Work to be completed => Please repeat only these lines, exactly: the one containing "F15I laid onto" and all that come after it in the material.

***** Records for the exercise

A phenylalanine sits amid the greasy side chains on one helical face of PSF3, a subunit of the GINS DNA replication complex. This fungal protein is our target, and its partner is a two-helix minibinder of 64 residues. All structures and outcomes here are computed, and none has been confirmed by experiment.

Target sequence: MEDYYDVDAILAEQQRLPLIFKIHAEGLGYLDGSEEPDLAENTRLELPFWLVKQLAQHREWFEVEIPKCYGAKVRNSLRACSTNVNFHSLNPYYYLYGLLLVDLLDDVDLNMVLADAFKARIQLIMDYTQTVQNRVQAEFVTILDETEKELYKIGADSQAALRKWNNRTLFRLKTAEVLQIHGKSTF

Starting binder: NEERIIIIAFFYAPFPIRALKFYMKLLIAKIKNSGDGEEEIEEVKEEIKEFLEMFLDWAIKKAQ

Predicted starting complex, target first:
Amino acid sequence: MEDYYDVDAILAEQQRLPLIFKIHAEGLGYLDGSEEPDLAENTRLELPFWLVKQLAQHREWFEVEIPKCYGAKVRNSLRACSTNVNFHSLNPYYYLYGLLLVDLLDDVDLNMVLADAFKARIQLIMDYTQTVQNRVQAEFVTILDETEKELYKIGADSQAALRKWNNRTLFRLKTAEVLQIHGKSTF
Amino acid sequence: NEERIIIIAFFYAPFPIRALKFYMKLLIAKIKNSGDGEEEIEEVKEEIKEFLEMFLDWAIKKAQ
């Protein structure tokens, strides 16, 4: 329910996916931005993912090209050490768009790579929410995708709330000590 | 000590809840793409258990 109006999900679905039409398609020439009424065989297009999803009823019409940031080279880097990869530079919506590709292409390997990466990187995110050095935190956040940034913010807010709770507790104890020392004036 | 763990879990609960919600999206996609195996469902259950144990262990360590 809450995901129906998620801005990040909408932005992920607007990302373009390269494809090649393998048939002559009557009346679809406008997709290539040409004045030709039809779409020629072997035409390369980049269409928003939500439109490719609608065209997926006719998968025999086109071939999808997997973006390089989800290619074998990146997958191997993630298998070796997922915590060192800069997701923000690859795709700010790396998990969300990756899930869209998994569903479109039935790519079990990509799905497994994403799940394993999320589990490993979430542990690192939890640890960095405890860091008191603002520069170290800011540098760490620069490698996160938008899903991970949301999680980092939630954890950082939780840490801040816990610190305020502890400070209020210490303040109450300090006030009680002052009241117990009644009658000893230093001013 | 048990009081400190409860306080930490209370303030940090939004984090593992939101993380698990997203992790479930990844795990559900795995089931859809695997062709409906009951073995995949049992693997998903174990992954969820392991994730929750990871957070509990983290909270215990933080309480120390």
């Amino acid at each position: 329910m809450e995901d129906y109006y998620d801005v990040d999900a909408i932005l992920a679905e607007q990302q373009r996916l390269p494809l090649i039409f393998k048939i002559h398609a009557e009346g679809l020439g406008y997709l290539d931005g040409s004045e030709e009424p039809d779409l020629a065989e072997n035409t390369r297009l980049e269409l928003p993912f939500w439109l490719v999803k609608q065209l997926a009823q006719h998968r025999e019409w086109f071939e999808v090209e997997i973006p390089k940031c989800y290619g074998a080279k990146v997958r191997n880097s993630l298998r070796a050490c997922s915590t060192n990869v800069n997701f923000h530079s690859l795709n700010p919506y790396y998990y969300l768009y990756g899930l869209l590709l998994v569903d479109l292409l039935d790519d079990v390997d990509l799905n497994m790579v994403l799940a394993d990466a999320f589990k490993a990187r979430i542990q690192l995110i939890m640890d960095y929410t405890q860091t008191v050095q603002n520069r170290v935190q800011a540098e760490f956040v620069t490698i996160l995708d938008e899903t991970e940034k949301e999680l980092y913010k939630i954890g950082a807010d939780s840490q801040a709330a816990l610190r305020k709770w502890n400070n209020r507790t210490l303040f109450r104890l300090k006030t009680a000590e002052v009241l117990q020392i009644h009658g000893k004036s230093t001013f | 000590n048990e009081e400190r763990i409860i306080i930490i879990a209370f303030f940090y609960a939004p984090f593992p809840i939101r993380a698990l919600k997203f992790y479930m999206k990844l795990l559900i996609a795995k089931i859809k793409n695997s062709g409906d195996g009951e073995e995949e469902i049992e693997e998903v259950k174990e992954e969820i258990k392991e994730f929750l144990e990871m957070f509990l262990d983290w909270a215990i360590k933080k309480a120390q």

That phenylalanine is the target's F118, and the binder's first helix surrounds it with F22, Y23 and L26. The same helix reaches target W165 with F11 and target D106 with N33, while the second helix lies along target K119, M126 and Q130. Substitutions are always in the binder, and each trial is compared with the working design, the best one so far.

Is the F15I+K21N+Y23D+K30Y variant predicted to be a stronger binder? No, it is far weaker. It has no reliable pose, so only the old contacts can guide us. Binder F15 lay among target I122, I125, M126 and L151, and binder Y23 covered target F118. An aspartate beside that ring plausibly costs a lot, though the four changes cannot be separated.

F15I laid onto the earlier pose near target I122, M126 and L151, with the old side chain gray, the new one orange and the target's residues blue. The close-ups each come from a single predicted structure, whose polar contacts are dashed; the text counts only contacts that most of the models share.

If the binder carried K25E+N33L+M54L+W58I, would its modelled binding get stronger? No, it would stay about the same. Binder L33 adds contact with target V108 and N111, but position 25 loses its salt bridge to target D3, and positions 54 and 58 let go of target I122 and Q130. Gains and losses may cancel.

**********

Response below =>
F15I laid onto the earlier pose near target I122, M126 and L151, with the old side chain gray, the new one orange and the target's residues blue. The close-ups each come from a single predicted structure, whose polar contacts are dashed; the text counts only contacts that most of the models share.

If the binder carried K25E+N33L+M54L+W58I, would its modelled binding get stronger? No, it would stay about the same. Binder L33 adds contact with target V108 and N111, but position 25 loses its salt bridge to target D3, and positions 54 and 58 let go of target I122 and Q130. Gains and losses may cancel.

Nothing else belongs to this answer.